#### Required work:
Only lines containing "fourth" are wanted from the data below. Copy those lines.

[Dataset items]

──────────────────────────────

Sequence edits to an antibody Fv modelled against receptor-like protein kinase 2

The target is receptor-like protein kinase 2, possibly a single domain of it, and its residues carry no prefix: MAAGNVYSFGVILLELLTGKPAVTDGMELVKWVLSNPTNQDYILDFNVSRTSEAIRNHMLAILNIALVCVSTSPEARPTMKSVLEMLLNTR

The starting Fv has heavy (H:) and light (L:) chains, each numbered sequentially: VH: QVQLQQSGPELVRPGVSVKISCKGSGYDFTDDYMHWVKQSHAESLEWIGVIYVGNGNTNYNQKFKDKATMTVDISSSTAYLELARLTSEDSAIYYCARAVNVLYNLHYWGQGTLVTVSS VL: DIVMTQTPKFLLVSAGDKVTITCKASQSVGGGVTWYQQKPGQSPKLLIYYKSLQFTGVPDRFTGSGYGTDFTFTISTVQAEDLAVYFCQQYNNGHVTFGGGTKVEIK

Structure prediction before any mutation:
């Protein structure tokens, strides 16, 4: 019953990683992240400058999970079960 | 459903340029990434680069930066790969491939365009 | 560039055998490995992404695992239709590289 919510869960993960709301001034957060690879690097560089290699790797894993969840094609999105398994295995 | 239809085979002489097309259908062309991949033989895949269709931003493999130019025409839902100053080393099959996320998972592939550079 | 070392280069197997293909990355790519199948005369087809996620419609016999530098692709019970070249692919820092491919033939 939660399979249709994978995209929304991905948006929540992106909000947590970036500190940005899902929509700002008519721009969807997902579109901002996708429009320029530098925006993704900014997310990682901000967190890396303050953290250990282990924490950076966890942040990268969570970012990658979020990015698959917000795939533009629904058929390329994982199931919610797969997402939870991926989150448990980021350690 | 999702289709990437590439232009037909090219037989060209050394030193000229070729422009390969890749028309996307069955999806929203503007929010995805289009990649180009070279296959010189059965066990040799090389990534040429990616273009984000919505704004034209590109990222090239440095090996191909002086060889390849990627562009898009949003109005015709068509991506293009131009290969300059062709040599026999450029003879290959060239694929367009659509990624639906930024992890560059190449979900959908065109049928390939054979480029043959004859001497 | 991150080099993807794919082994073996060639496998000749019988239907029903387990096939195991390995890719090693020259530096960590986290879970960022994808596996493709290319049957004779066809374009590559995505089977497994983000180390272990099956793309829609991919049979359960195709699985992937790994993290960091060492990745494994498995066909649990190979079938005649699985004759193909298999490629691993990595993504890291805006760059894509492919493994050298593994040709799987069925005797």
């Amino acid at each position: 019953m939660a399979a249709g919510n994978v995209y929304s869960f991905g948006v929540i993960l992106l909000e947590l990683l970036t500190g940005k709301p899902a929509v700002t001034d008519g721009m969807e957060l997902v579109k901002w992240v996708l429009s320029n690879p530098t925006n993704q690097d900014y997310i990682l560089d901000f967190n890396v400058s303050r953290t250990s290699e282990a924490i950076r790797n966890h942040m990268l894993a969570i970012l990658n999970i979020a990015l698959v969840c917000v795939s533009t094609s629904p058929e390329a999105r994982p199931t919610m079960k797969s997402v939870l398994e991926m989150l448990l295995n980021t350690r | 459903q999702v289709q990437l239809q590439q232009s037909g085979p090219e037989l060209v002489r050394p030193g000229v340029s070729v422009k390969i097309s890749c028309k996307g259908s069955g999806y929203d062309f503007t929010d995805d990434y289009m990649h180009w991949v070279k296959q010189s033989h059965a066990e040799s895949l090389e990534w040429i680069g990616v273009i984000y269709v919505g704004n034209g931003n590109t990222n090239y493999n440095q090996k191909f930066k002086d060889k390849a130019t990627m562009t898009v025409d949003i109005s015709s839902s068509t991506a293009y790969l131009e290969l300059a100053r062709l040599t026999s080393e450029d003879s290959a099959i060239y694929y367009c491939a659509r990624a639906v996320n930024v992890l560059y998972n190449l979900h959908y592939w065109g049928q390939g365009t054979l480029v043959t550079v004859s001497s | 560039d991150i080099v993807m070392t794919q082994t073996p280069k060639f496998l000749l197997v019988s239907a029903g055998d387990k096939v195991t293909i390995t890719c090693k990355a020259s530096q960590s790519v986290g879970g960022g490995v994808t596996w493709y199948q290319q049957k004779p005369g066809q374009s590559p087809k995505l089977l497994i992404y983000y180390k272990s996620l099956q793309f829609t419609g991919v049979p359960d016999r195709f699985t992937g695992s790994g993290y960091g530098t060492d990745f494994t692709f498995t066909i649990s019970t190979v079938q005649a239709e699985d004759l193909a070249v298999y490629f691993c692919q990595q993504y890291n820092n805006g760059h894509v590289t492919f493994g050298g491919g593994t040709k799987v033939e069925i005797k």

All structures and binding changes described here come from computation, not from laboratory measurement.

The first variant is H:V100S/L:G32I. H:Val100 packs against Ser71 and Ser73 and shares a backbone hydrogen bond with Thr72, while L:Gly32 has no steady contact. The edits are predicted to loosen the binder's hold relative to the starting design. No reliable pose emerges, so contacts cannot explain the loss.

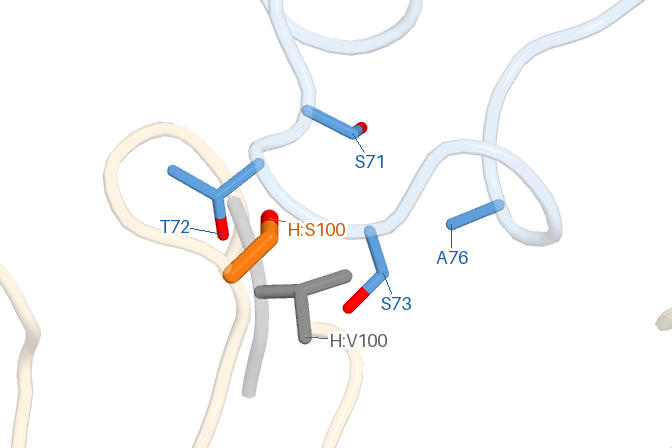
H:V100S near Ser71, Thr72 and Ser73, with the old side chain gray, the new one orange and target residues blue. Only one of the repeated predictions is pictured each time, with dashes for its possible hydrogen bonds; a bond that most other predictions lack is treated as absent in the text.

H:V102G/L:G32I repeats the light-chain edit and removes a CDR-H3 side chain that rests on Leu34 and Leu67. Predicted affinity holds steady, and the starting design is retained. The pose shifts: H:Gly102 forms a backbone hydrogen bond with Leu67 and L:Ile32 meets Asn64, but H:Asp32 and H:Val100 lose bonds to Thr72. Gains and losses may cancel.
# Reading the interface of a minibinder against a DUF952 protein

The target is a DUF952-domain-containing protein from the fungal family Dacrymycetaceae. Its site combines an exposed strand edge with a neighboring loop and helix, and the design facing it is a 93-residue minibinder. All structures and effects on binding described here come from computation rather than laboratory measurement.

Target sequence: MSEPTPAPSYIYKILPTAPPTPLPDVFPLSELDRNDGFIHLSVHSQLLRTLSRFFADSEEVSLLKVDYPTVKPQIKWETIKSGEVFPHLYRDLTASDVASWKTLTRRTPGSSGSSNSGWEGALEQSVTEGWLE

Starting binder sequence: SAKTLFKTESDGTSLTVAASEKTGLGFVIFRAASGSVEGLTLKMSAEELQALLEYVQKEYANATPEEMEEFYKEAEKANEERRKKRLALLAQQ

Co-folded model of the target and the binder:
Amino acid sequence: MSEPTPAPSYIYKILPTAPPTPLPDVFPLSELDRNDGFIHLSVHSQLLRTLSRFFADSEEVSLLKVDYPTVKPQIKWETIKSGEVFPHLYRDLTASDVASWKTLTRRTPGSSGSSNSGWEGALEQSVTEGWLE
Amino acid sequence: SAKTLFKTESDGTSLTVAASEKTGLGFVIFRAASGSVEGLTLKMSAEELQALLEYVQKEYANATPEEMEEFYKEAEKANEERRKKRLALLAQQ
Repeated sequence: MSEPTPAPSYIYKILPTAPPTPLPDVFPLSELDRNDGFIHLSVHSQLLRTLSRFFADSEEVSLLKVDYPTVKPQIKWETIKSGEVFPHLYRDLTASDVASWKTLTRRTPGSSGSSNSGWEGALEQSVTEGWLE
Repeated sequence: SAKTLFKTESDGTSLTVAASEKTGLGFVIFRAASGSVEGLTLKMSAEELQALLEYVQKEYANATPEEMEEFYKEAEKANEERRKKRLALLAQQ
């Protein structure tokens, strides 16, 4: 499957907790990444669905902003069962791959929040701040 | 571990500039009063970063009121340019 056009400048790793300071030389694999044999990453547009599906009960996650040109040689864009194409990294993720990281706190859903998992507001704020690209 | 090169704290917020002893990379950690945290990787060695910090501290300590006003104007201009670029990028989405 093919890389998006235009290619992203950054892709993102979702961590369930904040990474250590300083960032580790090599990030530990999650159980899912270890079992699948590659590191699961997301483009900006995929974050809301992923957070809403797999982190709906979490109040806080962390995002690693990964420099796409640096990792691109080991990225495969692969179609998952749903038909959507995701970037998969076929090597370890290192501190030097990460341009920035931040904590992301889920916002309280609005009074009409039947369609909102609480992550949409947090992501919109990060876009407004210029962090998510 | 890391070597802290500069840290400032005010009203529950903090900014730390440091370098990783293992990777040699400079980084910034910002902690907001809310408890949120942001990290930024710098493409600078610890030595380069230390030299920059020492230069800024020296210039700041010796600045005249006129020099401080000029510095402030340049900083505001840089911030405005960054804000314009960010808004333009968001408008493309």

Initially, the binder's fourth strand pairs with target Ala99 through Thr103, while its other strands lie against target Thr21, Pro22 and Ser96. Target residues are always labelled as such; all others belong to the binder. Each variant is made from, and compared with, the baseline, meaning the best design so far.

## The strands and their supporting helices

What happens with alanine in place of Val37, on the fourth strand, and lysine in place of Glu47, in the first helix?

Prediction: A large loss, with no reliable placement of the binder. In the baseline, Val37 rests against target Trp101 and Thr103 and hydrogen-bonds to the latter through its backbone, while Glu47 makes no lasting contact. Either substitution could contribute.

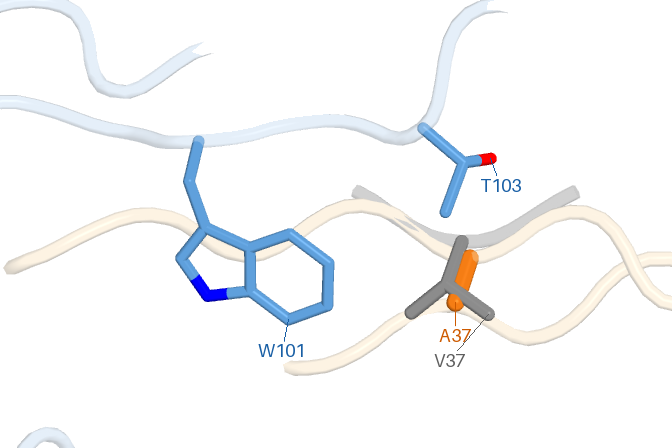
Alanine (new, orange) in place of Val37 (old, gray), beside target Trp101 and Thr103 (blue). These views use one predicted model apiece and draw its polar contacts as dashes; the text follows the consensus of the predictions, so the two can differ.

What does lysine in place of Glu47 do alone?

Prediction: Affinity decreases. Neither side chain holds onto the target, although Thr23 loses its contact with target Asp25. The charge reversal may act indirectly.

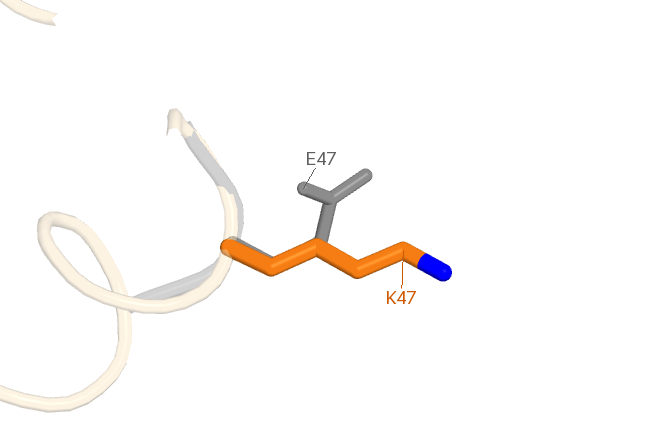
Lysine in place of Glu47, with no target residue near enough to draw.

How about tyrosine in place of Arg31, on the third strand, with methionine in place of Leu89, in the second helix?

──────────────────────────────

#### Task answer:
Initially, the binder's fourth strand pairs with target Ala99 through Thr103, while its other strands lie against target Thr21, Pro22 and Ser96. Target residues are always labelled as such; all others belong to the binder. Each variant is made from, and compared with, the baseline, meaning the best design so far.
What happens with alanine in place of Val37, on the fourth strand, and lysine in place of Glu47, in the first helix?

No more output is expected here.